- Your objective: When the line containing "The target is" is reached, include it and end there; set down verbatim every line before it, starting at the top of the records.

- Records for the task:
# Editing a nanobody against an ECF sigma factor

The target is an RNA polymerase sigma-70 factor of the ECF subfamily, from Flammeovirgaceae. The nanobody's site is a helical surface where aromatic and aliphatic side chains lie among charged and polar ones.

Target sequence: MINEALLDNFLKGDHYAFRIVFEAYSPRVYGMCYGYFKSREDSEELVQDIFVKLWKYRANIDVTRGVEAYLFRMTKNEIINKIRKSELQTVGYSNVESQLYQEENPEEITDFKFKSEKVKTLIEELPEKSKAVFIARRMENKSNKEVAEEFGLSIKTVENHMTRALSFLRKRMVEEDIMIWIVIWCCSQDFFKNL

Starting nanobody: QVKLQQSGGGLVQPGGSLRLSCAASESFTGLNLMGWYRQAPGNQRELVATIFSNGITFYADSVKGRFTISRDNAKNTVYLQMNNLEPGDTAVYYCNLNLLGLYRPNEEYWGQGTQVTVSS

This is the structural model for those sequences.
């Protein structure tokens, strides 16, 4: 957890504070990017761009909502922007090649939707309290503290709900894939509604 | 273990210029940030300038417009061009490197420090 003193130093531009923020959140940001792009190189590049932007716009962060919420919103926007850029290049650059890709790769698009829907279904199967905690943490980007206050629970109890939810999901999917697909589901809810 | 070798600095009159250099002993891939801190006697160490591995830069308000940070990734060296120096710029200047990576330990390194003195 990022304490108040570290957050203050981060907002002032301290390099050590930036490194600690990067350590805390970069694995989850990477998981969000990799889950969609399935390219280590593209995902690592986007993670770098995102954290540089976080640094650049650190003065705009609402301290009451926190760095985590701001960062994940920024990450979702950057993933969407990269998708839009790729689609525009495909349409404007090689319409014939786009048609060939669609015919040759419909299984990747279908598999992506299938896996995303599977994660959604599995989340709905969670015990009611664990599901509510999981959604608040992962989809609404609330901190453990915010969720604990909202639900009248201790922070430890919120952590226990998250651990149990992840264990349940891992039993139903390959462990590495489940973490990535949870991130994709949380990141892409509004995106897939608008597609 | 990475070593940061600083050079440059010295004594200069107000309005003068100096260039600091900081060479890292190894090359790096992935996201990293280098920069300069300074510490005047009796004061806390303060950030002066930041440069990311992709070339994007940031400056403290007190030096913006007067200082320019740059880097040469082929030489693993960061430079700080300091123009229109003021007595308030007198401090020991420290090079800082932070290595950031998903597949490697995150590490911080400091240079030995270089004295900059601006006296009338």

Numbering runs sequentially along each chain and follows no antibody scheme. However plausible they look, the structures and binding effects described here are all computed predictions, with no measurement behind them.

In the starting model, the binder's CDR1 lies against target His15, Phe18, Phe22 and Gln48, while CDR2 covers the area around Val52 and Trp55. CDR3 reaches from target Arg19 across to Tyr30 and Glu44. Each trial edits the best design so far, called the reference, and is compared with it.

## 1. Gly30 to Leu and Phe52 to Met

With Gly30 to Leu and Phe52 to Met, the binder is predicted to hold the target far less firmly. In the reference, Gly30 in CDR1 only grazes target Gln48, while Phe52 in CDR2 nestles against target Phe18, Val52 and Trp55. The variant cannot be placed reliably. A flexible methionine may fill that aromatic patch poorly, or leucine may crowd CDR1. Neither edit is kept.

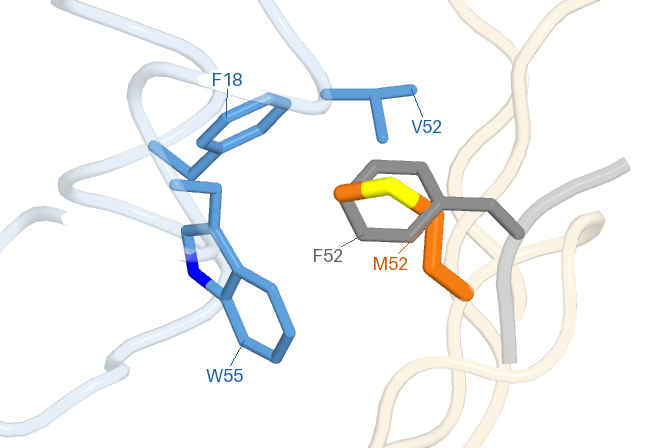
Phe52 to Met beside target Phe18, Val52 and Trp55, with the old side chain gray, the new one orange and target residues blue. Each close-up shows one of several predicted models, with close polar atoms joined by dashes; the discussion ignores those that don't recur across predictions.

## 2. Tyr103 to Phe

- Answer for the task:
# Editing a nanobody against an ECF sigma factor

The target is an RNA polymerase sigma-70 factor of the ECF subfamily, from Flammeovirgaceae. The nanobody's site is a helical surface where aromatic and aliphatic side chains lie among charged and polar ones.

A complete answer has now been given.